On October 8, 2014, Kevin Hart announced through his Twitter account that he was "doing a college tour" to help promote The Wedding Ringer. Hart said that during this promotional tour, "he is focusing on college students because they are big social-media users" and can help promote the new film. He also encouraged the students to "tweet" about the film.

===Home media===
The Wedding Ringer was released on DVD and Blu-ray on April 28, 2015.

==Reception==

===Box office===
The Wedding Ringer grossed $64.5 million in North America and $15.3 million in other territories for a worldwide total of $79.8 million against a budget of $23 million.

The film was released in North American theaters on January 16, 2015. It grossed $20.6 million in its opening weekend, finishing second at the box office behind American Sniper. For the 4-day MLK Holiday weekend, the film grossed a total of $24 million.

===Critical response===
The Wedding Ringer was poorly received by film critics upon its release. On Rotten Tomatoes the film holds a rating of 29%, based on 113 reviews, with an average rating of 4.60/10. The critical consensus reads, "Kevin Hart and Josh Gad might be two great comedians that go great together, but there's little evidence of it on display in The Wedding Ringer." On Metacritic, the film has a score of 35 out of 100, based on 27 critics, indicating "generally unfavorable reviews". On CinemaScore audiences gave the film a grade of "A−" on an A+ to F scale.

IGN gave the film a 6.2/10, stating that "the movie is actually pretty funny." ABCNews gave the movie 3.5/5 stars, stating "Hart and Gad make you laugh simply by showing up. Add a moderately funny script, and The Wedding Ringer is a winner."
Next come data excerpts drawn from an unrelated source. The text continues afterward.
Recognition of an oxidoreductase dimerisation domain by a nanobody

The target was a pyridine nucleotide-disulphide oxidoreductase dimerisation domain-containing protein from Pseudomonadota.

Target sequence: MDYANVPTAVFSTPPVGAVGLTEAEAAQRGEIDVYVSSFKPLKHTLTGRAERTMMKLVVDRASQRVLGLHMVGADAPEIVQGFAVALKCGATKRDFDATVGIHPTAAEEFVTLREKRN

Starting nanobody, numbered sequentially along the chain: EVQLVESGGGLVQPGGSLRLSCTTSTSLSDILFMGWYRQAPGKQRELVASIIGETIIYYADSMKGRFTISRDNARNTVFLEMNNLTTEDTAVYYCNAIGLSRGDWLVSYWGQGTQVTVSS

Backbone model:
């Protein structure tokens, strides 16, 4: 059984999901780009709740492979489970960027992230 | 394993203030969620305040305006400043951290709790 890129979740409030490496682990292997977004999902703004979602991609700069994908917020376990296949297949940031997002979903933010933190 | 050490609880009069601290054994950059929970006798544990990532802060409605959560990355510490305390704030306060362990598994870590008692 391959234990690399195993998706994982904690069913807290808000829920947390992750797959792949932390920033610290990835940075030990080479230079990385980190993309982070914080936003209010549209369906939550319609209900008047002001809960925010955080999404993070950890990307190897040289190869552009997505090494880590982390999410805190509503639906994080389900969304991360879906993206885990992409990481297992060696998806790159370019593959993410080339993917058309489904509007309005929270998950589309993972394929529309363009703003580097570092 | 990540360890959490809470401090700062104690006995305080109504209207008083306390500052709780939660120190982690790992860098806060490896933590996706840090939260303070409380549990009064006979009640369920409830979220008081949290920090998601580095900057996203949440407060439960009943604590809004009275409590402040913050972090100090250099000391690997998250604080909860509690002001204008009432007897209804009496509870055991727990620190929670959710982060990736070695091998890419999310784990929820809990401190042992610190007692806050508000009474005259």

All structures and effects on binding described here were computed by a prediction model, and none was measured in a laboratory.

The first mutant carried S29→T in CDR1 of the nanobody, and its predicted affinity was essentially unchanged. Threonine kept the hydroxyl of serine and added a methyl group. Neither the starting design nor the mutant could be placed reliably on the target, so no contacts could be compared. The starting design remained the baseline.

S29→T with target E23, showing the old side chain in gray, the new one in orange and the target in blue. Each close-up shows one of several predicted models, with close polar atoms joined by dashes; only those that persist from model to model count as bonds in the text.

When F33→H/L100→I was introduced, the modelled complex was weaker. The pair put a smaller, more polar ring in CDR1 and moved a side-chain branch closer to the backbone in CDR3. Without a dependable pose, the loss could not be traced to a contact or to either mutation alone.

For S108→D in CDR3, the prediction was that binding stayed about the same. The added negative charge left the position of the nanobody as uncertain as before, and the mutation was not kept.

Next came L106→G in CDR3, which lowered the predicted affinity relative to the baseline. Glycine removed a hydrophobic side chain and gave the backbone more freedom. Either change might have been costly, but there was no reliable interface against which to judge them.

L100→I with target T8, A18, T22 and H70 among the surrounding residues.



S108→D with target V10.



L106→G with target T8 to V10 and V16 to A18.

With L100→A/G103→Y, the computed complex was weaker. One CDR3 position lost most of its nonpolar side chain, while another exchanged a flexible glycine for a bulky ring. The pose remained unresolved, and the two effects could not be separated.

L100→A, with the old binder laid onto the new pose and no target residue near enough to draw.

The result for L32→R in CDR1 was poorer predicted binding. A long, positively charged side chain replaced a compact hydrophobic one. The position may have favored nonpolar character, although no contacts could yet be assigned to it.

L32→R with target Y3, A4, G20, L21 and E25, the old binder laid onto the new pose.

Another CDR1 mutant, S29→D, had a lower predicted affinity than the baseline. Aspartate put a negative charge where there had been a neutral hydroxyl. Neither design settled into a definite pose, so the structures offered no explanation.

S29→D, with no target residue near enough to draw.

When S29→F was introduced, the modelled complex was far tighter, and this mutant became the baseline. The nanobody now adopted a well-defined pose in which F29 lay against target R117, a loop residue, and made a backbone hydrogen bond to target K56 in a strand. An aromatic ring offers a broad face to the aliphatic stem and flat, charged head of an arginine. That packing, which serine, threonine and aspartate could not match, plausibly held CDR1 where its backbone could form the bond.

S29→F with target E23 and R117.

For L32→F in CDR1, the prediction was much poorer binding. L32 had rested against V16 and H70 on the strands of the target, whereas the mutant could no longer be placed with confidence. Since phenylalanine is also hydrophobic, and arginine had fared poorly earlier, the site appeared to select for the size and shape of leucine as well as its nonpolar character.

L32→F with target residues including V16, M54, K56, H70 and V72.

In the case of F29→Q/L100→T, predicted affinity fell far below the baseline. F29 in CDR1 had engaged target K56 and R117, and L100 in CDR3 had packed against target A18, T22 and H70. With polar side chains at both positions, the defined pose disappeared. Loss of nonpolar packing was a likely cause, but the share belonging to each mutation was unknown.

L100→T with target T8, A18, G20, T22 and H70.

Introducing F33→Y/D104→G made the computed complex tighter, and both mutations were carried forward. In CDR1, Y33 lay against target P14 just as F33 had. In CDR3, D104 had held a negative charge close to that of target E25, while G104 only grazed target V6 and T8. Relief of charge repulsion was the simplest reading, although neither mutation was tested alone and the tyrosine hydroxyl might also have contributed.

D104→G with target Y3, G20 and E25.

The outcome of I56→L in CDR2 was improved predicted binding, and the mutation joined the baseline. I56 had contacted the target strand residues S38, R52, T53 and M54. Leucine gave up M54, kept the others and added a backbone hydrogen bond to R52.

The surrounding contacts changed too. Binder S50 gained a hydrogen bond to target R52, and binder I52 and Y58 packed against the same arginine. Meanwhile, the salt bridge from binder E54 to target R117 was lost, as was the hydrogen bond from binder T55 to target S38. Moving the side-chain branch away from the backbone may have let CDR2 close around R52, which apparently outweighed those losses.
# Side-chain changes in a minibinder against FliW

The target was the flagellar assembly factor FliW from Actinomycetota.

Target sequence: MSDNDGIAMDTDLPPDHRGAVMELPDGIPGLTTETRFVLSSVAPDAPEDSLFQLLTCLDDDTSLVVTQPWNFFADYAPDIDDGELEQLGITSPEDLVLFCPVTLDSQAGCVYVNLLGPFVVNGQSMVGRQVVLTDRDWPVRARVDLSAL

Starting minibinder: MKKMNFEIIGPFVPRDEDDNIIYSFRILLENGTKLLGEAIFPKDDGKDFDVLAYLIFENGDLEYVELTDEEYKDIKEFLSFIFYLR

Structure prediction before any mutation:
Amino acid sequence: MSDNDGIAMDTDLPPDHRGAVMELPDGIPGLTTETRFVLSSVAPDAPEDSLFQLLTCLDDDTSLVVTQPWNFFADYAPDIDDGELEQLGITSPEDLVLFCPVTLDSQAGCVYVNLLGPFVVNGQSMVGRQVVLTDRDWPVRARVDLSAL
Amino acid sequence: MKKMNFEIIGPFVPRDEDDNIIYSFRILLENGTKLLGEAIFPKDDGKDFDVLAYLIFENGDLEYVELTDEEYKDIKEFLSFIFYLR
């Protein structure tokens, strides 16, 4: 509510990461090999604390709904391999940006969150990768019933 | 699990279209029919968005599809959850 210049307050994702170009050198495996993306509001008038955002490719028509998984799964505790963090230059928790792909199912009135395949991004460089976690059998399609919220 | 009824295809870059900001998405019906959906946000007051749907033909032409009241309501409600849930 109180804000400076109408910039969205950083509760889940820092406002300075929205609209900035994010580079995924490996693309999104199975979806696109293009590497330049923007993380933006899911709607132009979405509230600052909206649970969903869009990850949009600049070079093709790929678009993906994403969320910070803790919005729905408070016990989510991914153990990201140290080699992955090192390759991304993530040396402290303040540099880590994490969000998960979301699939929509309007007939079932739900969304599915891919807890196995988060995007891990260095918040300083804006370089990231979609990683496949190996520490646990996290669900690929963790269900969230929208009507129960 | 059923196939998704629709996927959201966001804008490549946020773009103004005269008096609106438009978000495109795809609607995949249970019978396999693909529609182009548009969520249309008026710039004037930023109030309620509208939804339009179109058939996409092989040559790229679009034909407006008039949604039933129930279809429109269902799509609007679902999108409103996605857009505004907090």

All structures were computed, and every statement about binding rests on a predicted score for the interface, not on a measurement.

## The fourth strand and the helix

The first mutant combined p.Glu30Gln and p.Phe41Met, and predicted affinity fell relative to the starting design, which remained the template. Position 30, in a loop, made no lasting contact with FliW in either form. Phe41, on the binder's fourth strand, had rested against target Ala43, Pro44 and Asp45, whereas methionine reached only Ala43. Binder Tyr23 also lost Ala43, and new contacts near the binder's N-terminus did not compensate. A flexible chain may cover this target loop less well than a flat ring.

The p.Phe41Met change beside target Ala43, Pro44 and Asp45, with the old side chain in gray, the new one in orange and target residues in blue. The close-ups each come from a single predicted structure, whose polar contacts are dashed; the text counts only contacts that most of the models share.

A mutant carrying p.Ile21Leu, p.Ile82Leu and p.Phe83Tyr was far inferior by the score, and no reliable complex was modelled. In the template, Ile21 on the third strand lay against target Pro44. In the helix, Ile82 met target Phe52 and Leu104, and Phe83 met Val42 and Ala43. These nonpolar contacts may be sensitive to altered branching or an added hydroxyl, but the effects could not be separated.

Richard Roeper gave the film 1.5 out of 4 stars, acknowledging the chemistry between Hart and Gad but criticizing the "cockamamie premise".

===Accolades===

| Award | Category | Nominee | Result |
| Golden Raspberry Awards | Worst Supporting Actor | Josh Gad | Nominated |
| Worst Supporting Actress | Kaley Cuoco | Won |

==Possible sequel==
Director Jeremy Garelick teased a possible sequel involving Vince Vaughn.